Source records
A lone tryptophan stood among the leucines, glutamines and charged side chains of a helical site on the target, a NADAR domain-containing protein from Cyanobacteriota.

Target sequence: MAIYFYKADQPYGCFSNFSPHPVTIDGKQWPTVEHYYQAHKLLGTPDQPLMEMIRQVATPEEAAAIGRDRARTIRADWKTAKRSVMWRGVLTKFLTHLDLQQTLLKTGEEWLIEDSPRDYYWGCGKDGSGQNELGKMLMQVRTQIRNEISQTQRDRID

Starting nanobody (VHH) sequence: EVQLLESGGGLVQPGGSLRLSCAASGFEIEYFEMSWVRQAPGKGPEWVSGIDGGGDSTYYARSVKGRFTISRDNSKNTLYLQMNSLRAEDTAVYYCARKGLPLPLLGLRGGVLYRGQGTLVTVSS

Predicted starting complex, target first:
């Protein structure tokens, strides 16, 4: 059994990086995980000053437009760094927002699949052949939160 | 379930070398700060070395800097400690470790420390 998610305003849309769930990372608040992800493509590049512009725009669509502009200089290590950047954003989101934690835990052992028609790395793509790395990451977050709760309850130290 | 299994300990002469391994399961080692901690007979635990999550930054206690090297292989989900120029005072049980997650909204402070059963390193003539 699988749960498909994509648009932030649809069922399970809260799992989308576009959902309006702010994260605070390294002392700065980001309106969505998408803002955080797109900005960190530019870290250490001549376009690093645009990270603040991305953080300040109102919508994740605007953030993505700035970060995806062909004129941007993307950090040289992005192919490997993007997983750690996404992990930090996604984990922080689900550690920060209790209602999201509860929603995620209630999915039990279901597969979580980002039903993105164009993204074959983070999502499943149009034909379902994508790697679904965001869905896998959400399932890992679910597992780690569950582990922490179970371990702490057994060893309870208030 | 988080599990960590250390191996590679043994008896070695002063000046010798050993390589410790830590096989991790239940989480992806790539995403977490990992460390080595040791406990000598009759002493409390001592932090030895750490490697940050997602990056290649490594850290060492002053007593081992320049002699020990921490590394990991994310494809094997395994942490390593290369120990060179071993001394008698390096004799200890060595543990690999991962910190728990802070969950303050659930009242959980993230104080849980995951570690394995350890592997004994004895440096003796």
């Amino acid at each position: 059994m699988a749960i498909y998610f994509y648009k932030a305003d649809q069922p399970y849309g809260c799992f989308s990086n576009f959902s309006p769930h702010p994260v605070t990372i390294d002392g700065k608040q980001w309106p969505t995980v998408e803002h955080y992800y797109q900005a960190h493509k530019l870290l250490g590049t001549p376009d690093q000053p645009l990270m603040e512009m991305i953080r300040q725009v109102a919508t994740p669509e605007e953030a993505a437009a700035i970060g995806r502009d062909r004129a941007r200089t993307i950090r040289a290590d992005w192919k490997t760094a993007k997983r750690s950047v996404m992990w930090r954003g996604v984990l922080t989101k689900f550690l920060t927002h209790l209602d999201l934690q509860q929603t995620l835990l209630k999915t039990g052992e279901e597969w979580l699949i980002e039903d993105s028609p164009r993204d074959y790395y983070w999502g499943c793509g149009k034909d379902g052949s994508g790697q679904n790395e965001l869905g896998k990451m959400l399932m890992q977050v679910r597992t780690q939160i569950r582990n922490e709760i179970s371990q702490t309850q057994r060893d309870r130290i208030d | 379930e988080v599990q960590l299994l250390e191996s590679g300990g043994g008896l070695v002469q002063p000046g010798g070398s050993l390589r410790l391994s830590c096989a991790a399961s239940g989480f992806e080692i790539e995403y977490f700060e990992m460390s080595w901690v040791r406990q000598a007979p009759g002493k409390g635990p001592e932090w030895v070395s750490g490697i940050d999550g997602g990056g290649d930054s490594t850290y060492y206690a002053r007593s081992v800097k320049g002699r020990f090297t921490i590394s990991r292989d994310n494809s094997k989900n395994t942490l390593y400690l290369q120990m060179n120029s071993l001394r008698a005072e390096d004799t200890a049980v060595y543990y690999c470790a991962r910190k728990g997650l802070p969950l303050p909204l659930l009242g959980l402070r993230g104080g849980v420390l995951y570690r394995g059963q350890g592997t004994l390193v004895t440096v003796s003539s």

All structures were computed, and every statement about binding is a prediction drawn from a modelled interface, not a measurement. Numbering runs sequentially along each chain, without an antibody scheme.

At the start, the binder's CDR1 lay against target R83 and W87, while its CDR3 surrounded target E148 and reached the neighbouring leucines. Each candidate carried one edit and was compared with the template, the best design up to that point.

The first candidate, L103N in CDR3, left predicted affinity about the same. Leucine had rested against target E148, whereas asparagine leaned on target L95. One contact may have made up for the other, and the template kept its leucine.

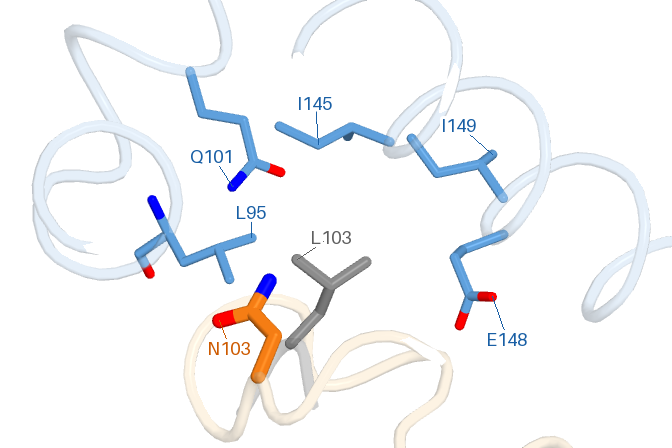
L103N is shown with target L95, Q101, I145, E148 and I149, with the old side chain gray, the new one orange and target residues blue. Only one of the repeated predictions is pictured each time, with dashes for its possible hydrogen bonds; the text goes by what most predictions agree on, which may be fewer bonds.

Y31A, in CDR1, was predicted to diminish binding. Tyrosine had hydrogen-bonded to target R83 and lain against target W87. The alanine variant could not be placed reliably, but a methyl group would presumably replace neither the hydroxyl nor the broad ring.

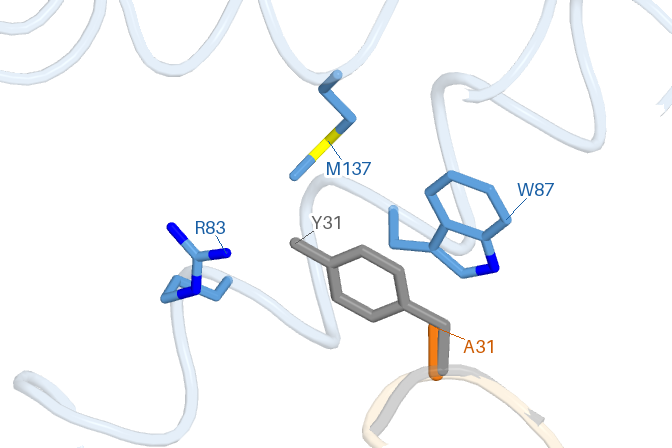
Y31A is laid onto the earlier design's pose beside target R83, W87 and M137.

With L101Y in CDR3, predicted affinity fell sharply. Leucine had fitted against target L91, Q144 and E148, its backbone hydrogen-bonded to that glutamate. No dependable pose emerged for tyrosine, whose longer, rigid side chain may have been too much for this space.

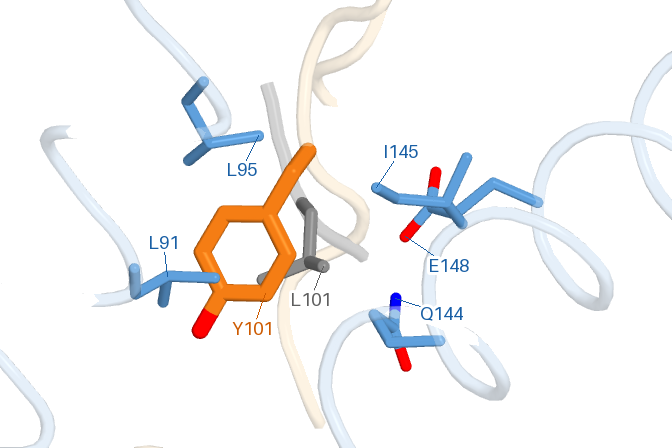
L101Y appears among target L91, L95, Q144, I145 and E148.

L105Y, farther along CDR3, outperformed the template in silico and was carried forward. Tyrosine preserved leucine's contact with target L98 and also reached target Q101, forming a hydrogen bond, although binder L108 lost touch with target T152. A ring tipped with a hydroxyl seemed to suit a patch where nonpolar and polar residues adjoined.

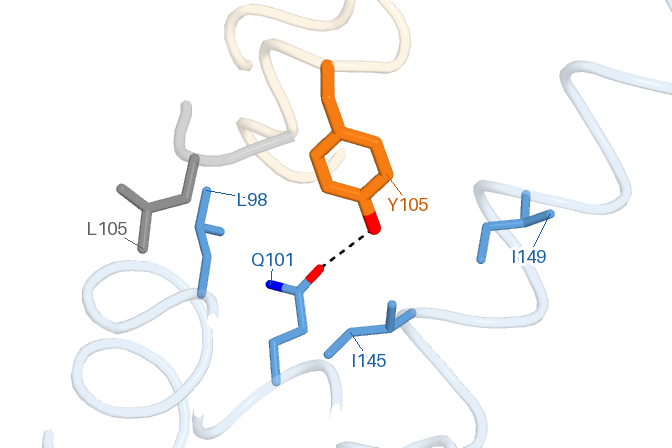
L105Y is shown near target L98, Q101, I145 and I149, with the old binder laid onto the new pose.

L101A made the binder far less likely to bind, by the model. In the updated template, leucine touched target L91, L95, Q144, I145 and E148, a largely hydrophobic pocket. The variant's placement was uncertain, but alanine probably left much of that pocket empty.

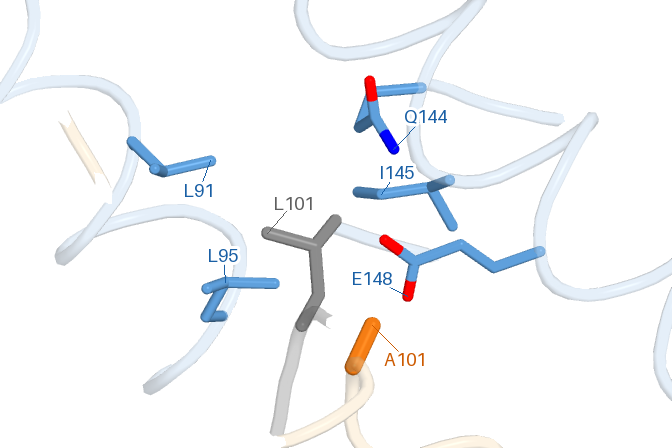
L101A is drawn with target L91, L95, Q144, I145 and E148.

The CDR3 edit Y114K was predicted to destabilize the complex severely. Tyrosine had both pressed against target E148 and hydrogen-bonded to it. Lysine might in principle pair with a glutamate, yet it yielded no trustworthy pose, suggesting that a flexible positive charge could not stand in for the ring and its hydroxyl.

What you are asked to do:
Every entry must be retyped exactly, with the pictures removed.

Exercise response:
A lone tryptophan stood among the leucines, glutamines and charged side chains of a helical site on the target, a NADAR domain-containing protein from Cyanobacteriota.

Target sequence: MAIYFYKADQPYGCFSNFSPHPVTIDGKQWPTVEHYYQAHKLLGTPDQPLMEMIRQVATPEEAAAIGRDRARTIRADWKTAKRSVMWRGVLTKFLTHLDLQQTLLKTGEEWLIEDSPRDYYWGCGKDGSGQNELGKMLMQVRTQIRNEISQTQRDRID

Starting nanobody (VHH) sequence: EVQLLESGGGLVQPGGSLRLSCAASGFEIEYFEMSWVRQAPGKGPEWVSGIDGGGDSTYYARSVKGRFTISRDNSKNTLYLQMNSLRAEDTAVYYCARKGLPLPLLGLRGGVLYRGQGTLVTVSS

Predicted starting complex, target first:
């Protein structure tokens, strides 16, 4: 059994990086995980000053437009760094927002699949052949939160 | 379930070398700060070395800097400690470790420390 998610305003849309769930990372608040992800493509590049512009725009669509502009200089290590950047954003989101934690835990052992028609790395793509790395990451977050709760309850130290 | 299994300990002469391994399961080692901690007979635990999550930054206690090297292989989900120029005072049980997650909204402070059963390193003539 699988749960498909994509648009932030649809069922399970809260799992989308576009959902309006702010994260605070390294002392700065980001309106969505998408803002955080797109900005960190530019870290250490001549376009690093645009990270603040991305953080300040109102919508994740605007953030993505700035970060995806062909004129941007993307950090040289992005192919490997993007997983750690996404992990930090996604984990922080689900550690920060209790209602999201509860929603995620209630999915039990279901597969979580980002039903993105164009993204074959983070999502499943149009034909379902994508790697679904965001869905896998959400399932890992679910597992780690569950582990922490179970371990702490057994060893309870208030 | 988080599990960590250390191996590679043994008896070695002063000046010798050993390589410790830590096989991790239940989480992806790539995403977490990992460390080595040791406990000598009759002493409390001592932090030895750490490697940050997602990056290649490594850290060492002053007593081992320049002699020990921490590394990991994310494809094997395994942490390593290369120990060179071993001394008698390096004799200890060595543990690999991962910190728990802070969950303050659930009242959980993230104080849980995951570690394995350890592997004994004895440096003796």
């Amino acid at each position: 059994m699988a749960i498909y998610f994509y648009k932030a305003d649809q069922p399970y849309g809260c799992f989308s990086n576009f959902s309006p769930h702010p994260v605070t990372i390294d002392g700065k608040q980001w309106p969505t995980v998408e803002h955080y992800y797109q900005a960190h493509k530019l870290l250490g590049t001549p376009d690093q000053p645009l990270m603040e512009m991305i953080r300040q725009v109102a919508t994740p669509e605007e953030a993505a437009a700035i970060g995806r502009d062909r004129a941007r200089t993307i950090r040289a290590d992005w192919k490997t760094a993007k997983r750690s950047v996404m992990w930090r954003g996604v984990l922080t989101k689900f550690l920060t927002h209790l209602d999201l934690q509860q929603t995620l835990l209630k999915t039990g052992e279901e597969w979580l699949i980002e039903d993105s028609p164009r993204d074959y790395y983070w999502g499943c793509g149009k034909d379902g052949s994508g790697q679904n790395e965001l869905g896998k990451m959400l399932m890992q977050v679910r597992t780690q939160i569950r582990n922490e709760i179970s371990q702490t309850q057994r060893d309870r130290i208030d | 379930e988080v599990q960590l299994l250390e191996s590679g300990g043994g008896l070695v002469q002063p000046g010798g070398s050993l390589r410790l391994s830590c096989a991790a399961s239940g989480f992806e080692i790539e995403y977490f700060e990992m460390s080595w901690v040791r406990q000598a007979p009759g002493k409390g635990p001592e932090w030895v070395s750490g490697i940050d999550g997602g990056g290649d930054s490594t850290y060492y206690a002053r007593s081992v800097k320049g002699r020990f090297t921490i590394s990991r292989d994310n494809s094997k989900n395994t942490l390593y400690l290369q120990m060179n120029s071993l001394r008698a005072e390096d004799t200890a049980v060595y543990y690999c470790a991962r910190k728990g997650l802070p969950l303050p909204l659930l009242g959980l402070r993230g104080g849980v420390l995951y570690r394995g059963q350890g592997t004994l390193v004895t440096v003796s003539s």

All structures were computed, and every statement about binding is a prediction drawn from a modelled interface, not a measurement. Numbering runs sequentially along each chain, without an antibody scheme.

At the start, the binder's CDR1 lay against target R83 and W87, while its CDR3 surrounded target E148 and reached the neighbouring leucines. Each candidate carried one edit and was compared with the template, the best design up to that point.

The first candidate, L103N in CDR3, left predicted affinity about the same. Leucine had rested against target E148, whereas asparagine leaned on target L95. One contact may have made up for the other, and the template kept its leucine.

L103N is shown with target L95, Q101, I145, E148 and I149, with the old side chain gray, the new one orange and target residues blue. Only one of the repeated predictions is pictured each time, with dashes for its possible hydrogen bonds; the text goes by what most predictions agree on, which may be fewer bonds.

Y31A, in CDR1, was predicted to diminish binding. Tyrosine had hydrogen-bonded to target R83 and lain against target W87. The alanine variant could not be placed reliably, but a methyl group would presumably replace neither the hydroxyl nor the broad ring.

Y31A is laid onto the earlier design's pose beside target R83, W87 and M137.

With L101Y in CDR3, predicted affinity fell sharply. Leucine had fitted against target L91, Q144 and E148, its backbone hydrogen-bonded to that glutamate. No dependable pose emerged for tyrosine, whose longer, rigid side chain may have been too much for this space.

L101Y appears among target L91, L95, Q144, I145 and E148.

L105Y, farther along CDR3, outperformed the template in silico and was carried forward. Tyrosine preserved leucine's contact with target L98 and also reached target Q101, forming a hydrogen bond, although binder L108 lost touch with target T152. A ring tipped with a hydroxyl seemed to suit a patch where nonpolar and polar residues adjoined.

L105Y is shown near target L98, Q101, I145 and I149, with the old binder laid onto the new pose.

L101A made the binder far less likely to bind, by the model. In the updated template, leucine touched target L91, L95, Q144, I145 and E148, a largely hydrophobic pocket. The variant's placement was uncertain, but alanine probably left much of that pocket empty.

L101A is drawn with target L91, L95, Q144, I145 and E148.

The CDR3 edit Y114K was predicted to destabilize the complex severely. Tyrosine had both pressed against target E148 and hydrogen-bonded to it. Lysine might in principle pair with a glutamate, yet it yielded no trustworthy pose, suggesting that a flexible positive charge could not stand in for the ring and its hydroxyl.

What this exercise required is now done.